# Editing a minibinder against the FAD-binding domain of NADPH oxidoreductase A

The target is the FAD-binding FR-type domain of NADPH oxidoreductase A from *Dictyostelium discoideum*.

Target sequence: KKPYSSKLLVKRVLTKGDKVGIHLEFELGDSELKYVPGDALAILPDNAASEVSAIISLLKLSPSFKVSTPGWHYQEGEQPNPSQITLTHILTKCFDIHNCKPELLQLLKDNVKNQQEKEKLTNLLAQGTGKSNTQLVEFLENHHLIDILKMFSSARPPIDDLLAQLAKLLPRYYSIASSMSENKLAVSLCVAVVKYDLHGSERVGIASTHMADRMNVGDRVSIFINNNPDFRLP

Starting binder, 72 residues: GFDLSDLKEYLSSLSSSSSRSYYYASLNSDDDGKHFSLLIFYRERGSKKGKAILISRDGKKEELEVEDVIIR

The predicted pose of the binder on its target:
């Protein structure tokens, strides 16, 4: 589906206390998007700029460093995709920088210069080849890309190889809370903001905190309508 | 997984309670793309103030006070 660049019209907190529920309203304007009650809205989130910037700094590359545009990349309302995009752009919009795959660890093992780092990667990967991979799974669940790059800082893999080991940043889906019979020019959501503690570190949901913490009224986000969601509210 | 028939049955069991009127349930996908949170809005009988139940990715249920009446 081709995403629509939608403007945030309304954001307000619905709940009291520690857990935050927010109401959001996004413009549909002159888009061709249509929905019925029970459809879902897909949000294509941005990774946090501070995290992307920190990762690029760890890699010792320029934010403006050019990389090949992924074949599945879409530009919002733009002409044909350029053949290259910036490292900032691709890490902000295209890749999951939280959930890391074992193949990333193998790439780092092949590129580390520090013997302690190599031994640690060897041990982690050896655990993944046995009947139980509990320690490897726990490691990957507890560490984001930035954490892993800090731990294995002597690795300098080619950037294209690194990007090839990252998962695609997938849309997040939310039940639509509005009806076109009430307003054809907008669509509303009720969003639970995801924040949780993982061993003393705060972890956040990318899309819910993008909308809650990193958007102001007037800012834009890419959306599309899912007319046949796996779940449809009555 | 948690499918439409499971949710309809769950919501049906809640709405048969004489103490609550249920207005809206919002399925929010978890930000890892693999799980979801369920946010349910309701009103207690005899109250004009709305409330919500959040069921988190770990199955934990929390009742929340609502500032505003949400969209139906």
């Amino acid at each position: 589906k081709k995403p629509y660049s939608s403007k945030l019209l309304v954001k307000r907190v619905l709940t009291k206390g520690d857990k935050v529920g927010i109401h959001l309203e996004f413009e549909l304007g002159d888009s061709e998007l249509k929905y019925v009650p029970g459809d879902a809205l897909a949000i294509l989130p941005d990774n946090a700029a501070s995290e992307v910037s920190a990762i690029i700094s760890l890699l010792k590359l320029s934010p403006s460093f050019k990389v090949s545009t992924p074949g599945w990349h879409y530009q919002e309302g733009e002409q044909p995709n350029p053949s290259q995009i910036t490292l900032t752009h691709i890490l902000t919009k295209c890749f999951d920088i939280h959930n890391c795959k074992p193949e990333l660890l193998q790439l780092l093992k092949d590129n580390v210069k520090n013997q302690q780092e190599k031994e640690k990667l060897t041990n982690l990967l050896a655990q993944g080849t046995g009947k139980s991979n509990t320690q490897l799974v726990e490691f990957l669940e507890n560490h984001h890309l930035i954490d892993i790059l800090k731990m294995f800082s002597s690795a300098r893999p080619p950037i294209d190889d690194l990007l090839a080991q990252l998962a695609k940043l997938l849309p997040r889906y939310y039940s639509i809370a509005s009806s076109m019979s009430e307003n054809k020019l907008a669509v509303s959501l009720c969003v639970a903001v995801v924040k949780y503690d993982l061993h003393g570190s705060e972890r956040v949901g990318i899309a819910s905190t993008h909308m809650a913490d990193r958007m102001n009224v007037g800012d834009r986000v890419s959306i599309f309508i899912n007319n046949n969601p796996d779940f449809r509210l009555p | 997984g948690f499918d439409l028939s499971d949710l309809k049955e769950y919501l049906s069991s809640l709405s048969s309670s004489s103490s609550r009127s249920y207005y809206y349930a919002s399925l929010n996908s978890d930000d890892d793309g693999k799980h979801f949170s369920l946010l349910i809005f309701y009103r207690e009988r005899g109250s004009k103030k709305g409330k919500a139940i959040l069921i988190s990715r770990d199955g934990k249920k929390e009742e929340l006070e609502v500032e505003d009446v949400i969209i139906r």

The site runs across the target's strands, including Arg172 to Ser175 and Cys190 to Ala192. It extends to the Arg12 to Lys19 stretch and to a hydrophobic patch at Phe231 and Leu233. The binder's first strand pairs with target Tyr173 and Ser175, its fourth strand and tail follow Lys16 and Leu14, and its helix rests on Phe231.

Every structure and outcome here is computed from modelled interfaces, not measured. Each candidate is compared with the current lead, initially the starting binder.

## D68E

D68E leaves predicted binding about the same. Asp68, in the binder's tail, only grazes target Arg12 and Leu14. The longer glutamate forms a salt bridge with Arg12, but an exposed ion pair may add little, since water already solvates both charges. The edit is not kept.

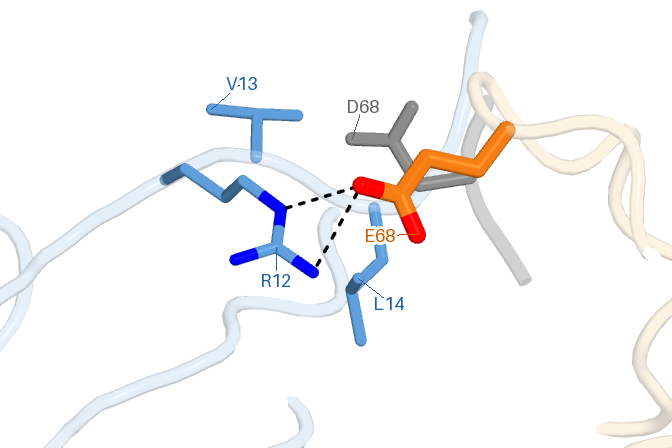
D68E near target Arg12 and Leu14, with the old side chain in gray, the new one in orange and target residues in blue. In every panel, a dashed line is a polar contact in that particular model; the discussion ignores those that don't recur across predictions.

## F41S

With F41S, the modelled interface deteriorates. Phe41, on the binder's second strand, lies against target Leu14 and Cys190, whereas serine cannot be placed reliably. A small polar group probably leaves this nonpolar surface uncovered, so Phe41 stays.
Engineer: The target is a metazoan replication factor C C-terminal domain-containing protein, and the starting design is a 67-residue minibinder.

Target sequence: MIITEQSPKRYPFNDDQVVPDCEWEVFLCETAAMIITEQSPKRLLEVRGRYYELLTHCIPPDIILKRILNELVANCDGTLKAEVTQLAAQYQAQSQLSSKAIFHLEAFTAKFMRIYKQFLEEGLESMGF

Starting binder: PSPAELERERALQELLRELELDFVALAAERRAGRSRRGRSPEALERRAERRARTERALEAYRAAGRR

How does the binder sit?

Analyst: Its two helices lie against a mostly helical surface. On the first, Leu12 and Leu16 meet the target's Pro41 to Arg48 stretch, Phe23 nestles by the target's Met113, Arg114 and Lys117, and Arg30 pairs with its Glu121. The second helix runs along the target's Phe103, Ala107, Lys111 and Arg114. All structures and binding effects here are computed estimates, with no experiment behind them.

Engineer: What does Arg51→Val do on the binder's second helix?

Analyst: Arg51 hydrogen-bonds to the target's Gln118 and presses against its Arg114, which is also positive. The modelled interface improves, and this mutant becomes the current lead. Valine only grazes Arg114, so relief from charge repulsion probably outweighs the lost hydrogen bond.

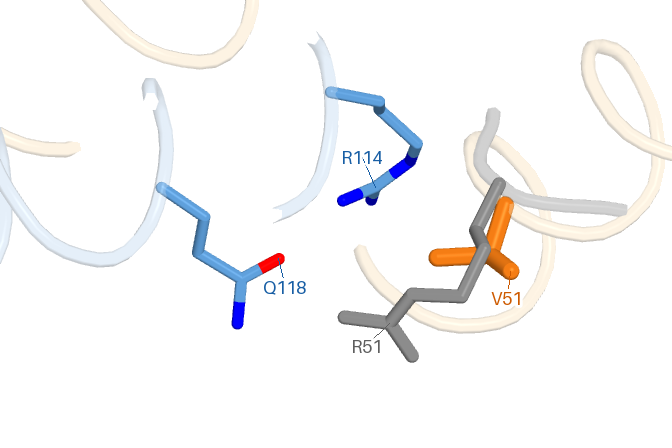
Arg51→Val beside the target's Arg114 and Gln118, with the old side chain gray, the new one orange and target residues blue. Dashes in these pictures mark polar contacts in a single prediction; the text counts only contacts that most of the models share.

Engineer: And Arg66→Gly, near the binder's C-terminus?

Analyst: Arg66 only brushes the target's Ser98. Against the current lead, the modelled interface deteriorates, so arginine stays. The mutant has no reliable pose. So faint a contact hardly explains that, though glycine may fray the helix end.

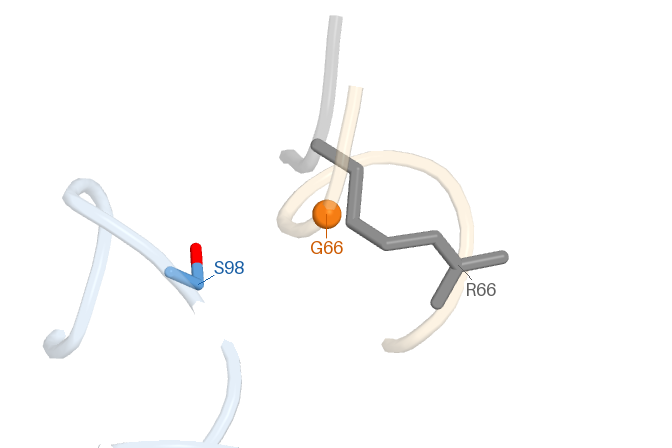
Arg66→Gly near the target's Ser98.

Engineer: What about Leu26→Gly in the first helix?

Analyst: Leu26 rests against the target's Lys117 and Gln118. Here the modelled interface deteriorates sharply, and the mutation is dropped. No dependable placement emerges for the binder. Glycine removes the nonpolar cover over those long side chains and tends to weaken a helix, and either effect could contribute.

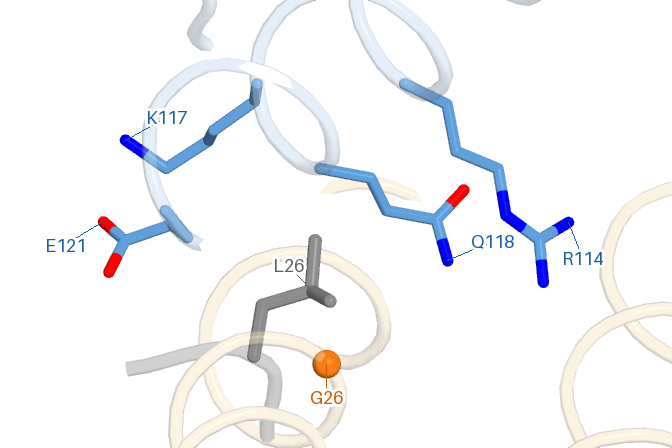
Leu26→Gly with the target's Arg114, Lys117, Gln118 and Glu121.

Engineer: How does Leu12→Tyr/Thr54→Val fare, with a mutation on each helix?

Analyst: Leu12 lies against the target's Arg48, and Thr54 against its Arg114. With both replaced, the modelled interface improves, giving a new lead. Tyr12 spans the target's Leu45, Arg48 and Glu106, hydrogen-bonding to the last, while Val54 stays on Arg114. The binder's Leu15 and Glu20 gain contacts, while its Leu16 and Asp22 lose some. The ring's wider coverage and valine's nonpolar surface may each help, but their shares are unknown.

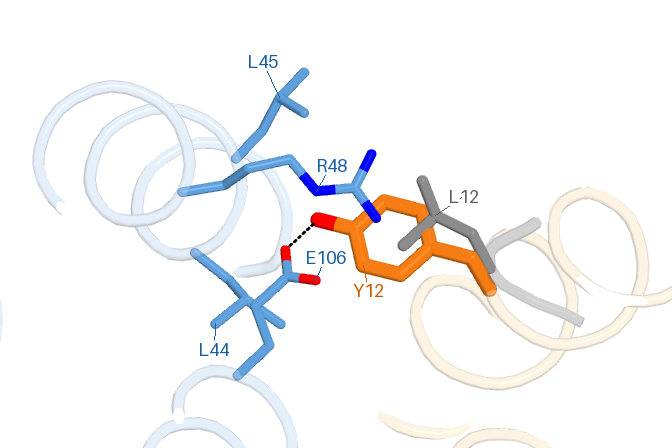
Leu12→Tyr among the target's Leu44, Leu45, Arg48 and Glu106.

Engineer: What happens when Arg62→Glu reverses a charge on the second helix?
.....
### Exercise description
Repeat the data word for word, starting at its first line and stopping after the line that contains "The predicted pose".

### Task response
# Editing a minibinder against the FAD-binding domain of NADPH oxidoreductase A

The target is the FAD-binding FR-type domain of NADPH oxidoreductase A from *Dictyostelium discoideum*.

Target sequence: KKPYSSKLLVKRVLTKGDKVGIHLEFELGDSELKYVPGDALAILPDNAASEVSAIISLLKLSPSFKVSTPGWHYQEGEQPNPSQITLTHILTKCFDIHNCKPELLQLLKDNVKNQQEKEKLTNLLAQGTGKSNTQLVEFLENHHLIDILKMFSSARPPIDDLLAQLAKLLPRYYSIASSMSENKLAVSLCVAVVKYDLHGSERVGIASTHMADRMNVGDRVSIFINNNPDFRLP

Starting binder, 72 residues: GFDLSDLKEYLSSLSSSSSRSYYYASLNSDDDGKHFSLLIFYRERGSKKGKAILISRDGKKEELEVEDVIIR

The predicted pose of the binder on its target:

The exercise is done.